◆ TASK DATA ◆
_ _ _

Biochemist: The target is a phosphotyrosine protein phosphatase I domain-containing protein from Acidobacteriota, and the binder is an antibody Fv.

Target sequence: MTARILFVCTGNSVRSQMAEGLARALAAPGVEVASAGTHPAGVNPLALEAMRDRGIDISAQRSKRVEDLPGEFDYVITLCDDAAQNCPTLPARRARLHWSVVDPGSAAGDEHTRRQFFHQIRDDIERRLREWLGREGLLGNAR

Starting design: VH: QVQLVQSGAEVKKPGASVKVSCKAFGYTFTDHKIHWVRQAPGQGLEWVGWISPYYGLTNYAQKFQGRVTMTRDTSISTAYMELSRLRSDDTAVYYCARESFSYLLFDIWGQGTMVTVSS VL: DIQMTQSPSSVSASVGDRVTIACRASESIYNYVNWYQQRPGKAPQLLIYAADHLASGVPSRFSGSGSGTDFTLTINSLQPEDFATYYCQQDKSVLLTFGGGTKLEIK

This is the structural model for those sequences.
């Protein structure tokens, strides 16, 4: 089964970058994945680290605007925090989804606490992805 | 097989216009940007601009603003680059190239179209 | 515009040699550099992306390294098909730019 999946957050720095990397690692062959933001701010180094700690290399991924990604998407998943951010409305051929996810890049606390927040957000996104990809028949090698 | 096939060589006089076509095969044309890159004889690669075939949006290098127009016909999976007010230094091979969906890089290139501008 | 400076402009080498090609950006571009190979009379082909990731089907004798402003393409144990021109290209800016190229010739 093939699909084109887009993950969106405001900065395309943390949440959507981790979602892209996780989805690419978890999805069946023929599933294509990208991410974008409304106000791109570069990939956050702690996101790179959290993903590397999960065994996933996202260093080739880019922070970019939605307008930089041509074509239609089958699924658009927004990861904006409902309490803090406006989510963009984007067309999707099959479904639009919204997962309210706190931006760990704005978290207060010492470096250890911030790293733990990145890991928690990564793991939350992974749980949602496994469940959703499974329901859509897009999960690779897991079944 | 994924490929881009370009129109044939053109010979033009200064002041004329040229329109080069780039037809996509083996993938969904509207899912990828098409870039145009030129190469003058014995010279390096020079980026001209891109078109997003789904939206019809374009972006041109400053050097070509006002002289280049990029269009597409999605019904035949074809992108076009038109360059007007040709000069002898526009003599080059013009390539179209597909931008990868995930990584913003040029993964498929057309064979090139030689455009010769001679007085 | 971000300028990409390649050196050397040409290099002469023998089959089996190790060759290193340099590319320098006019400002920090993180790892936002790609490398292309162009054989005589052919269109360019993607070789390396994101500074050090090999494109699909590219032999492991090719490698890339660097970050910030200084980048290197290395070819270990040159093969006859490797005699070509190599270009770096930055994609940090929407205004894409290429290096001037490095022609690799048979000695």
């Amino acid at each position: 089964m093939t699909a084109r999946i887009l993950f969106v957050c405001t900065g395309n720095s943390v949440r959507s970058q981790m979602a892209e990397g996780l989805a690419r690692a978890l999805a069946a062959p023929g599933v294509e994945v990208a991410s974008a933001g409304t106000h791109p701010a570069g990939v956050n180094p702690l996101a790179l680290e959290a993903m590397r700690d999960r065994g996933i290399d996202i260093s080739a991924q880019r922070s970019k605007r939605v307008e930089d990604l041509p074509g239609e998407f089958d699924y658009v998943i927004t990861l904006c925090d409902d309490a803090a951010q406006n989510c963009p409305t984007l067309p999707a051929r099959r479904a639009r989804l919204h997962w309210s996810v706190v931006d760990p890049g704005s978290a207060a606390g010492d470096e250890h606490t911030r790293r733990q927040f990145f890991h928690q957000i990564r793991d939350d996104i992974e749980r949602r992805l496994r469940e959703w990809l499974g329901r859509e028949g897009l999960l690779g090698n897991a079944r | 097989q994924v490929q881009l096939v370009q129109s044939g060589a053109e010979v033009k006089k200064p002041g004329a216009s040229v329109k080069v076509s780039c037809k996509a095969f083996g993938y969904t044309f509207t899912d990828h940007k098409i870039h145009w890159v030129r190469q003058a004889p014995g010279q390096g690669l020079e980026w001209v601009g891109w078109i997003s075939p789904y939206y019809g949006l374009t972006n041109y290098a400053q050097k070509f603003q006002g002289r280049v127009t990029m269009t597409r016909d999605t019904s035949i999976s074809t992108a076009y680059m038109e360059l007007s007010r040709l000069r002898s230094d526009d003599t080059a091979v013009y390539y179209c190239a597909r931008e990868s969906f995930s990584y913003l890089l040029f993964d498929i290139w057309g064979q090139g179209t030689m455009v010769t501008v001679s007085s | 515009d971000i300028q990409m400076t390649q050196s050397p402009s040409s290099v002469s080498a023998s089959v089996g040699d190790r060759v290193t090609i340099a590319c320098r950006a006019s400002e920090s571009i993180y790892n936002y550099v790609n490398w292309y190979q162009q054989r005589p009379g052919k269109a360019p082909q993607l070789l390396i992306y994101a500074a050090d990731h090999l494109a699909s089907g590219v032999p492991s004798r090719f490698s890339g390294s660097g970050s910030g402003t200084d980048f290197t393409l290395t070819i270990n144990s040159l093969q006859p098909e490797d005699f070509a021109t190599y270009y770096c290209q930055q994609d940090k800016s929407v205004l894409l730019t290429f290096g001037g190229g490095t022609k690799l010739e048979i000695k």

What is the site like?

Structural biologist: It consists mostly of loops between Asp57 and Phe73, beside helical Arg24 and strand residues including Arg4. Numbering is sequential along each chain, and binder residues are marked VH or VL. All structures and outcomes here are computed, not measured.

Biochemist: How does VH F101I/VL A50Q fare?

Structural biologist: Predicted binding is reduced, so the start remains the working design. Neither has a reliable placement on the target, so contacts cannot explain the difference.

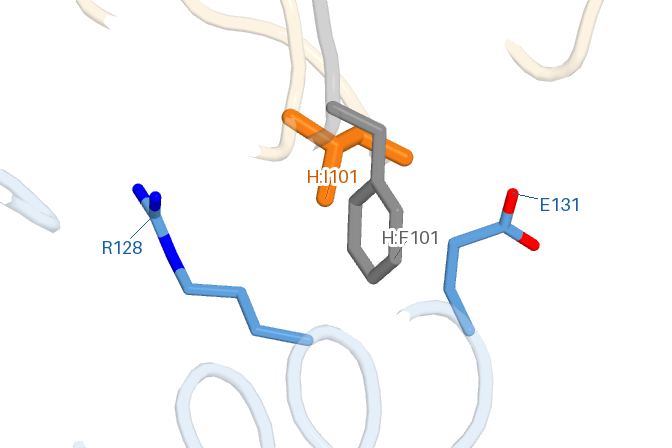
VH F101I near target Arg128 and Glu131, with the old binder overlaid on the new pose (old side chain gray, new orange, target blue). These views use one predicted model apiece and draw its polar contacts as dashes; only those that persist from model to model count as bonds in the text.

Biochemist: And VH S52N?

_ _ _

◆ GOAL OF THE EXERCISE ◆
The expected answer is the full listing above, transcribed exactly and without pictures.

◆ EXPECTED OUTPUT ◆
Biochemist: The target is a phosphotyrosine protein phosphatase I domain-containing protein from Acidobacteriota, and the binder is an antibody Fv.

Target sequence: MTARILFVCTGNSVRSQMAEGLARALAAPGVEVASAGTHPAGVNPLALEAMRDRGIDISAQRSKRVEDLPGEFDYVITLCDDAAQNCPTLPARRARLHWSVVDPGSAAGDEHTRRQFFHQIRDDIERRLREWLGREGLLGNAR

Starting design: VH: QVQLVQSGAEVKKPGASVKVSCKAFGYTFTDHKIHWVRQAPGQGLEWVGWISPYYGLTNYAQKFQGRVTMTRDTSISTAYMELSRLRSDDTAVYYCARESFSYLLFDIWGQGTMVTVSS VL: DIQMTQSPSSVSASVGDRVTIACRASESIYNYVNWYQQRPGKAPQLLIYAADHLASGVPSRFSGSGSGTDFTLTINSLQPEDFATYYCQQDKSVLLTFGGGTKLEIK

This is the structural model for those sequences.
């Protein structure tokens, strides 16, 4: 089964970058994945680290605007925090989804606490992805 | 097989216009940007601009603003680059190239179209 | 515009040699550099992306390294098909730019 999946957050720095990397690692062959933001701010180094700690290399991924990604998407998943951010409305051929996810890049606390927040957000996104990809028949090698 | 096939060589006089076509095969044309890159004889690669075939949006290098127009016909999976007010230094091979969906890089290139501008 | 400076402009080498090609950006571009190979009379082909990731089907004798402003393409144990021109290209800016190229010739 093939699909084109887009993950969106405001900065395309943390949440959507981790979602892209996780989805690419978890999805069946023929599933294509990208991410974008409304106000791109570069990939956050702690996101790179959290993903590397999960065994996933996202260093080739880019922070970019939605307008930089041509074509239609089958699924658009927004990861904006409902309490803090406006989510963009984007067309999707099959479904639009919204997962309210706190931006760990704005978290207060010492470096250890911030790293733990990145890991928690990564793991939350992974749980949602496994469940959703499974329901859509897009999960690779897991079944 | 994924490929881009370009129109044939053109010979033009200064002041004329040229329109080069780039037809996509083996993938969904509207899912990828098409870039145009030129190469003058014995010279390096020079980026001209891109078109997003789904939206019809374009972006041109400053050097070509006002002289280049990029269009597409999605019904035949074809992108076009038109360059007007040709000069002898526009003599080059013009390539179209597909931008990868995930990584913003040029993964498929057309064979090139030689455009010769001679007085 | 971000300028990409390649050196050397040409290099002469023998089959089996190790060759290193340099590319320098006019400002920090993180790892936002790609490398292309162009054989005589052919269109360019993607070789390396994101500074050090090999494109699909590219032999492991090719490698890339660097970050910030200084980048290197290395070819270990040159093969006859490797005699070509190599270009770096930055994609940090929407205004894409290429290096001037490095022609690799048979000695």
């Amino acid at each position: 089964m093939t699909a084109r999946i887009l993950f969106v957050c405001t900065g395309n720095s943390v949440r959507s970058q981790m979602a892209e990397g996780l989805a690419r690692a978890l999805a069946a062959p023929g599933v294509e994945v990208a991410s974008a933001g409304t106000h791109p701010a570069g990939v956050n180094p702690l996101a790179l680290e959290a993903m590397r700690d999960r065994g996933i290399d996202i260093s080739a991924q880019r922070s970019k605007r939605v307008e930089d990604l041509p074509g239609e998407f089958d699924y658009v998943i927004t990861l904006c925090d409902d309490a803090a951010q406006n989510c963009p409305t984007l067309p999707a051929r099959r479904a639009r989804l919204h997962w309210s996810v706190v931006d760990p890049g704005s978290a207060a606390g010492d470096e250890h606490t911030r790293r733990q927040f990145f890991h928690q957000i990564r793991d939350d996104i992974e749980r949602r992805l496994r469940e959703w990809l499974g329901r859509e028949g897009l999960l690779g090698n897991a079944r | 097989q994924v490929q881009l096939v370009q129109s044939g060589a053109e010979v033009k006089k200064p002041g004329a216009s040229v329109k080069v076509s780039c037809k996509a095969f083996g993938y969904t044309f509207t899912d990828h940007k098409i870039h145009w890159v030129r190469q003058a004889p014995g010279q390096g690669l020079e980026w001209v601009g891109w078109i997003s075939p789904y939206y019809g949006l374009t972006n041109y290098a400053q050097k070509f603003q006002g002289r280049v127009t990029m269009t597409r016909d999605t019904s035949i999976s074809t992108a076009y680059m038109e360059l007007s007010r040709l000069r002898s230094d526009d003599t080059a091979v013009y390539y179209c190239a597909r931008e990868s969906f995930s990584y913003l890089l040029f993964d498929i290139w057309g064979q090139g179209t030689m455009v010769t501008v001679s007085s | 515009d971000i300028q990409m400076t390649q050196s050397p402009s040409s290099v002469s080498a023998s089959v089996g040699d190790r060759v290193t090609i340099a590319c320098r950006a006019s400002e920090s571009i993180y790892n936002y550099v790609n490398w292309y190979q162009q054989r005589p009379g052919k269109a360019p082909q993607l070789l390396i992306y994101a500074a050090d990731h090999l494109a699909s089907g590219v032999p492991s004798r090719f490698s890339g390294s660097g970050s910030g402003t200084d980048f290197t393409l290395t070819i270990n144990s040159l093969q006859p098909e490797d005699f070509a021109t190599y270009y770096c290209q930055q994609d940090k800016s929407v205004l894409l730019t290429f290096g001037g190229g490095t022609k690799l010739e048979i000695k």

What is the site like?

Structural biologist: It consists mostly of loops between Asp57 and Phe73, beside helical Arg24 and strand residues including Arg4. Numbering is sequential along each chain, and binder residues are marked VH or VL. All structures and outcomes here are computed, not measured.

Biochemist: How does VH F101I/VL A50Q fare?

Structural biologist: Predicted binding is reduced, so the start remains the working design. Neither has a reliable placement on the target, so contacts cannot explain the difference.

VH F101I near target Arg128 and Glu131, with the old binder overlaid on the new pose (old side chain gray, new orange, target blue). These views use one predicted model apiece and draw its polar contacts as dashes; only those that persist from model to model count as bonds in the text.

Biochemist: And VH S52N?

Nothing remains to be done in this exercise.